Mir gefällt die feste, aber nicht feindliche Überzeugung von Stefan. Er steht zu seinen Worten, möchte damit aber niemanden auf die Füße treten. Und warum die Auslese in den Sitzungssälen eher männerdominiert ist, macht er an einem ganz klaren Rechenexempel fest.
„Die Anzahl an Männern, die da unterwegs ist, ist schlichtweg viel größer. Wenn unter 100 Bands nur fünf Mädelsbands dabei sind, dann ist die Wahrscheinlichkeit einfach recht groß, dass es Jungs sind, die da durch kommen. Und auch die müssen ja erst mal Erfolg haben.“
So habe ich das bisher noch nie gesehen. Aber tatsächlich spricht nicht nur die Logik dafür. Es ist ja nicht so, dass wir jede Session einen neuen Shooting Star erleben. Höchstens alle paar Jahre. Und auch One-Hit-Wonder sind in der kölschen Musik keine Seltenheit. Vielleicht hat es einfach nur noch keine Frau erwischt, weil es die mathematische Reihenfolge noch nicht zugelassen hat? Die waren einfach noch nicht dran! Aber neben dem Stellenwert im Zahlensystem kommen ja auch noch andere Faktoren hinzu:
„Der Weg ist nicht einfach! Da braucht man neben Talent, guten Songwriting und Durchhaltevermögen auch ein wenig Glück.

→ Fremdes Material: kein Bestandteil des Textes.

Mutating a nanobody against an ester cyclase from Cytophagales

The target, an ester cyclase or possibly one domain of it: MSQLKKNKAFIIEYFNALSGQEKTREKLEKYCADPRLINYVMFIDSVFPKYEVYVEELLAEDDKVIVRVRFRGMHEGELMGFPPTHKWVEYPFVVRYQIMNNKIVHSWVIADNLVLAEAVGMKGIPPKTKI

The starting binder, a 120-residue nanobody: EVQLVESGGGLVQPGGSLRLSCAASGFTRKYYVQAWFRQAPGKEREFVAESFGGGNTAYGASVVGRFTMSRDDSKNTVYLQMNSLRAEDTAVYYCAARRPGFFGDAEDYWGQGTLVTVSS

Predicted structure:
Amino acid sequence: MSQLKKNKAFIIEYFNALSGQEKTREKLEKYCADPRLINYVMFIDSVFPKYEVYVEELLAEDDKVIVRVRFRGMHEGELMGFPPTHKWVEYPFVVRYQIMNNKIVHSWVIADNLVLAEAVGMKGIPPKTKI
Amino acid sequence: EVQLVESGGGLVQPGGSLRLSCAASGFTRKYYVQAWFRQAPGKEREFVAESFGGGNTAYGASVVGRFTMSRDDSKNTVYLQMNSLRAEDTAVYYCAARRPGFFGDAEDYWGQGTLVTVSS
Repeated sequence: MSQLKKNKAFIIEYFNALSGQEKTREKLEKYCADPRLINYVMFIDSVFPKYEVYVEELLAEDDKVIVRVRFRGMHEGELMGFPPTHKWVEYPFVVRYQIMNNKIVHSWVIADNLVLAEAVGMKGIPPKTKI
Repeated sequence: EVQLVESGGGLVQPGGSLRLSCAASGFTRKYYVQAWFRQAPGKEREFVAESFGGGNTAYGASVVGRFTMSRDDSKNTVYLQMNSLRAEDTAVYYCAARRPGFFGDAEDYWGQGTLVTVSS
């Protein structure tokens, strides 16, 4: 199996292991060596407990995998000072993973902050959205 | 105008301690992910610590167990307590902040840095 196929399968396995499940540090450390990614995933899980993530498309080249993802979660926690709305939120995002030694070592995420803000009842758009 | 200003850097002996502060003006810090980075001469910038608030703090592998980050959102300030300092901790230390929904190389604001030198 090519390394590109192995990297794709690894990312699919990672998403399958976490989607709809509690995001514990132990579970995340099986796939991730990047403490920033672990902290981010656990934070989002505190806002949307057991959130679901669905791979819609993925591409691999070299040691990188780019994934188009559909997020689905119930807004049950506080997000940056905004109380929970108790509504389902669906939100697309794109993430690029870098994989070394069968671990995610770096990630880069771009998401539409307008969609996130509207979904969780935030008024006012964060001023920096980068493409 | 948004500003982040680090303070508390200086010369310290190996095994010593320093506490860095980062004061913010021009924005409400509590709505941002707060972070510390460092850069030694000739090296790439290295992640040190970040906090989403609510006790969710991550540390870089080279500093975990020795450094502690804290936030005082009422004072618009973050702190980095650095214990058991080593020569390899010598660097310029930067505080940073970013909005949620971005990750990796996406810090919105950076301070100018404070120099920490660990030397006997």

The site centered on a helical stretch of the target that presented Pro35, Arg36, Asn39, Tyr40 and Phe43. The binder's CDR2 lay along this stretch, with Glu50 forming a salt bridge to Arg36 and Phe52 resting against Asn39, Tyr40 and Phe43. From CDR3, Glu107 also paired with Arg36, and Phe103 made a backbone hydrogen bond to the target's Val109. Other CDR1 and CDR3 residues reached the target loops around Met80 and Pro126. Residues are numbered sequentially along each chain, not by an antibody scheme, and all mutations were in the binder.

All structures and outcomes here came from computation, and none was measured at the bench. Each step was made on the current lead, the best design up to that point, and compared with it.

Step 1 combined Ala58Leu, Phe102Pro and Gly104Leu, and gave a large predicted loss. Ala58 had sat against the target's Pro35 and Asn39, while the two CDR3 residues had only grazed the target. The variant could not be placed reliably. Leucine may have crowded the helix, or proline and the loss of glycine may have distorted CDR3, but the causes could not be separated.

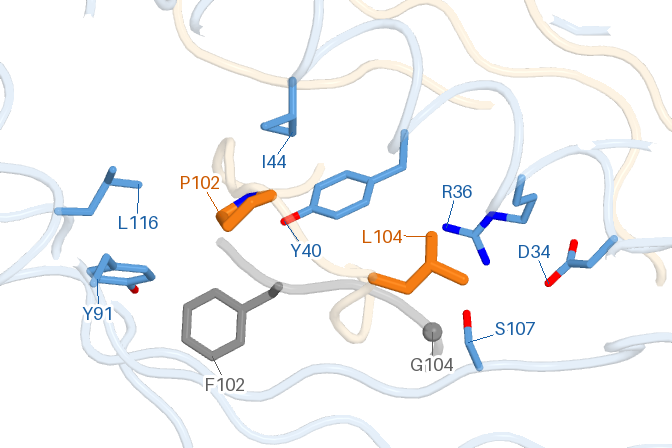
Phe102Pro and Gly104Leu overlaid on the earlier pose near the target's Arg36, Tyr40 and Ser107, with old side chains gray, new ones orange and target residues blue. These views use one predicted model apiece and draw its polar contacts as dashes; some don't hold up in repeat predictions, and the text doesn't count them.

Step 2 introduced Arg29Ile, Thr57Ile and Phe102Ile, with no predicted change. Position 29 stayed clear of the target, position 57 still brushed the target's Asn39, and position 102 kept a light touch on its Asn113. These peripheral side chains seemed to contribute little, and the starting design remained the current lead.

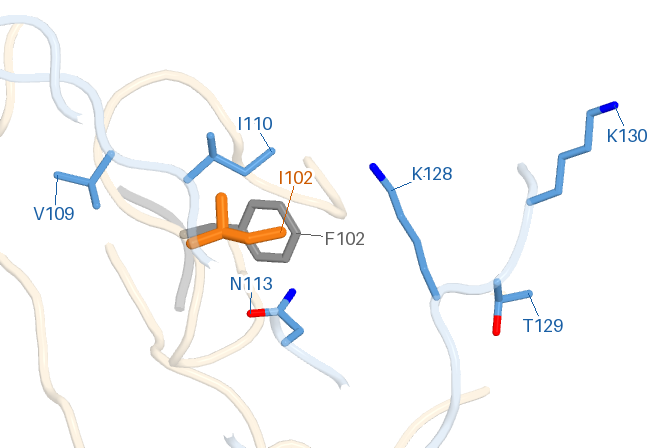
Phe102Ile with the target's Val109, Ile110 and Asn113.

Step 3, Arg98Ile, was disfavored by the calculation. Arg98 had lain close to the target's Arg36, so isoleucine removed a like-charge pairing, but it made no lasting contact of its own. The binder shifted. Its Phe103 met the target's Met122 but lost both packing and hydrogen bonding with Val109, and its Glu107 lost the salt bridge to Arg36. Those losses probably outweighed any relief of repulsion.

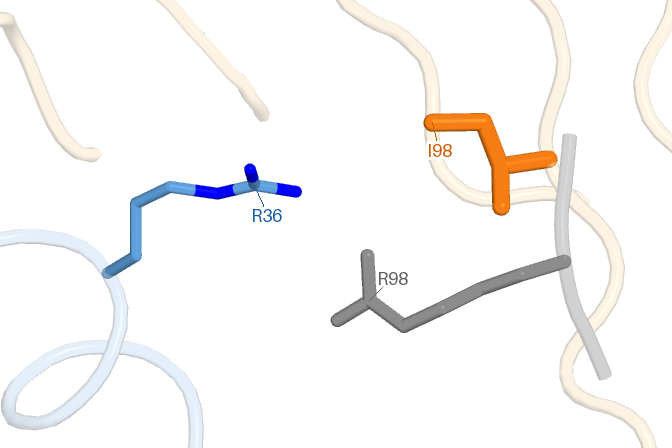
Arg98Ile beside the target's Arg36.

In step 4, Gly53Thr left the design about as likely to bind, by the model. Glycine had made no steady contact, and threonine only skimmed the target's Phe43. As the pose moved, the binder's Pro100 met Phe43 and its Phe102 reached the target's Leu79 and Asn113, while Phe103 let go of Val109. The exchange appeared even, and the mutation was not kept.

Es ist einfach ein kleiner Raum mit sehr viel Konkurrenz. Um einen Stellenwert zu erlangen und wahr genommen zu werden, muss man einfach Qualität auf sehr hohem Niveau liefern. Oder eben eine Nische finden, wo das egal ist. Und das gilt für Frauen und für Männer.“
Stefan geht sogar weit und behauptet: „Wenn es mehr Frauen gäbe, die am Instrument und Ton so gut wären wie die Männer, würden sich viele freuen.“
Worauf Stefan hinaus will ist, dass ein Großteil der Frauen ihr musikalisches Talent vergeuden, indem Sie der Versuchung nachgeben und den „Easy Way to Success“, also die Glitzerbonbon-Variante wählen. Hier nennt er sich sogar selbst als Beispiel:
„Cover ich oder Cover ich nicht? Spiele ich die altbekannten Hits, wenn ich gefragt werde, oder ziehe ich mein eigenes Zeug durch. Dafür habe ich auch schon eins auf den Deckel bekommen“
Ich glaube wirklich, dass Stefan den Struggle der Frauen versteht und trotzdem nicht damit einverstanden ist, dass diese sich dann beschweren, nicht ernst genommen zu werden. Die Mitsing-Musikanten werden ja hier und da auch mal belächelt. Und trotzdem ist das Covern bestimmt oft die leichtere Lösung.„Eine Band gibt sich ein Image, nicht das Kölner Publikum.“
Mit der Aussage beende ich die Tonaufnahme. Wir trinken noch ein Kaffee und plaudern ein wenig.